- **Exercise requirements**:
Exactly as they stand, copy the lines from the one containing "Numbering is sequential" to the final line of the data; leave out the pictures.

Data for this exercise: Begin

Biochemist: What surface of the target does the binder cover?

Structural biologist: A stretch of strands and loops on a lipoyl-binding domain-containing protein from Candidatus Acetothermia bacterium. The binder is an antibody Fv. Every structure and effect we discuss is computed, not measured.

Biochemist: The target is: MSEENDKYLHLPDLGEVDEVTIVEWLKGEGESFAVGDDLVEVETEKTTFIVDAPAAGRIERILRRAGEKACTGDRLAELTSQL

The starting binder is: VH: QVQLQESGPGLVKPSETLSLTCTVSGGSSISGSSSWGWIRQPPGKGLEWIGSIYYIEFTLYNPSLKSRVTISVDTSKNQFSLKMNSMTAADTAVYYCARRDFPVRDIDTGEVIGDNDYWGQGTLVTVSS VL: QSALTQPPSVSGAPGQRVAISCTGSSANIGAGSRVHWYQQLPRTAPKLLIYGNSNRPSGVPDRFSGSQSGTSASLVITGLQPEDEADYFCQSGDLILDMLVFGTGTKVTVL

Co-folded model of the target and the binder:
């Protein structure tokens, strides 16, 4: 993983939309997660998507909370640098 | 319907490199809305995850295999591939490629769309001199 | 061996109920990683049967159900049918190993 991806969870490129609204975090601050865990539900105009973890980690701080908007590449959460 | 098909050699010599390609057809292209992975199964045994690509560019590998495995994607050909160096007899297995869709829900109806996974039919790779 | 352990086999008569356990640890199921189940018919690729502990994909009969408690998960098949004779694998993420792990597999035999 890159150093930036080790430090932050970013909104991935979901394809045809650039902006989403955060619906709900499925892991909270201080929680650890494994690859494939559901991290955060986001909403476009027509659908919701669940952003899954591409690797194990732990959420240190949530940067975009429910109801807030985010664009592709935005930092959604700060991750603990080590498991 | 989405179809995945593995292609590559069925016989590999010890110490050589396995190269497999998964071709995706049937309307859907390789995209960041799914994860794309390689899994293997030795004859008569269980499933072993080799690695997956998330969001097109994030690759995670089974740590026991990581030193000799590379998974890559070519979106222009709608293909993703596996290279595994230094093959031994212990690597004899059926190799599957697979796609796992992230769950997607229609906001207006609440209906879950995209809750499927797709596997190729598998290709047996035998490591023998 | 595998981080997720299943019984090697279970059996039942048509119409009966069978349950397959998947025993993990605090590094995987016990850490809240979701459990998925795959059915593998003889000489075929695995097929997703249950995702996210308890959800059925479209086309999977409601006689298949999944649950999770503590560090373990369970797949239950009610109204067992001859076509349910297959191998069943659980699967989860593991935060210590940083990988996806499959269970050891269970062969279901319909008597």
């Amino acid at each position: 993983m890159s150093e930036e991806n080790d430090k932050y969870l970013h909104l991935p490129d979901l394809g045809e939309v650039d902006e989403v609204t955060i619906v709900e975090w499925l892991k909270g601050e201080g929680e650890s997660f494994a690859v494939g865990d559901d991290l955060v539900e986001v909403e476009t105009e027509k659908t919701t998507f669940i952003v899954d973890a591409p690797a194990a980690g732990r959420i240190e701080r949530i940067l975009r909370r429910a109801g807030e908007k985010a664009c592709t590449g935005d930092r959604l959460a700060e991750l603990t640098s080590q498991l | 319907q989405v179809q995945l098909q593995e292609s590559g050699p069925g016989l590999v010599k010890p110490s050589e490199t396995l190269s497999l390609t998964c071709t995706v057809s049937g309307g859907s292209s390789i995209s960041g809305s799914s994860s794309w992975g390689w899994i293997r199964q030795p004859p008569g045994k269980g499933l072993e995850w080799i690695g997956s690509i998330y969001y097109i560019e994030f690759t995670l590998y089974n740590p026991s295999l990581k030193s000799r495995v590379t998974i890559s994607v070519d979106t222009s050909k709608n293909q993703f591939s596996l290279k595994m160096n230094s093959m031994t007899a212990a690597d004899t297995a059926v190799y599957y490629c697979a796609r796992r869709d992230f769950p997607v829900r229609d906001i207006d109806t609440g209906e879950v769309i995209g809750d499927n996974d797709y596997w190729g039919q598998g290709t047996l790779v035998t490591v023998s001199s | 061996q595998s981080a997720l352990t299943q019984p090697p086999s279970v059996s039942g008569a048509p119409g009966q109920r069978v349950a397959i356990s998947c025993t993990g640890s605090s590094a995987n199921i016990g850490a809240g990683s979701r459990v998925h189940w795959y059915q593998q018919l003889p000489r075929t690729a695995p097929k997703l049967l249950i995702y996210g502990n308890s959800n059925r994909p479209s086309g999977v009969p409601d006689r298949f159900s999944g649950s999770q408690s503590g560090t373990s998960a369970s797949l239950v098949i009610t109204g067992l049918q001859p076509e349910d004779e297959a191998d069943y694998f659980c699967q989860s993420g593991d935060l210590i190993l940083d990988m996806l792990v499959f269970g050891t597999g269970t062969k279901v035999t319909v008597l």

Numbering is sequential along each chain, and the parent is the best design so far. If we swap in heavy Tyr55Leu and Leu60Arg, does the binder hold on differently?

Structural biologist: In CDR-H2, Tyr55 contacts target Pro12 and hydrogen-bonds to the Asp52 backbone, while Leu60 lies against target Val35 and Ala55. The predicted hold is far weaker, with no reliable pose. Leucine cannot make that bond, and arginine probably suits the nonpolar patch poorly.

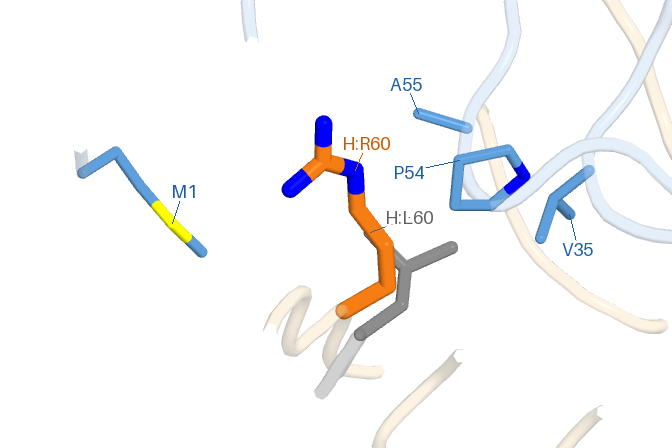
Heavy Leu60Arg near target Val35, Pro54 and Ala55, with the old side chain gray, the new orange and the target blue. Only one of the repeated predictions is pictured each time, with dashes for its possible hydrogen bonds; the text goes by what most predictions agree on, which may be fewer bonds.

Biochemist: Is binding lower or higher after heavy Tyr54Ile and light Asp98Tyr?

Data for this exercise: End

- **Answer to the exercise**:
Numbering is sequential along each chain, and the parent is the best design so far. If we swap in heavy Tyr55Leu and Leu60Arg, does the binder hold on differently?

Structural biologist: In CDR-H2, Tyr55 contacts target Pro12 and hydrogen-bonds to the Asp52 backbone, while Leu60 lies against target Val35 and Ala55. The predicted hold is far weaker, with no reliable pose. Leucine cannot make that bond, and arginine probably suits the nonpolar patch poorly.

Heavy Leu60Arg near target Val35, Pro54 and Ala55, with the old side chain gray, the new orange and the target blue. Only one of the repeated predictions is pictured each time, with dashes for its possible hydrogen bonds; the text goes by what most predictions agree on, which may be fewer bonds.

Biochemist: Is binding lower or higher after heavy Tyr54Ile and light Asp98Tyr?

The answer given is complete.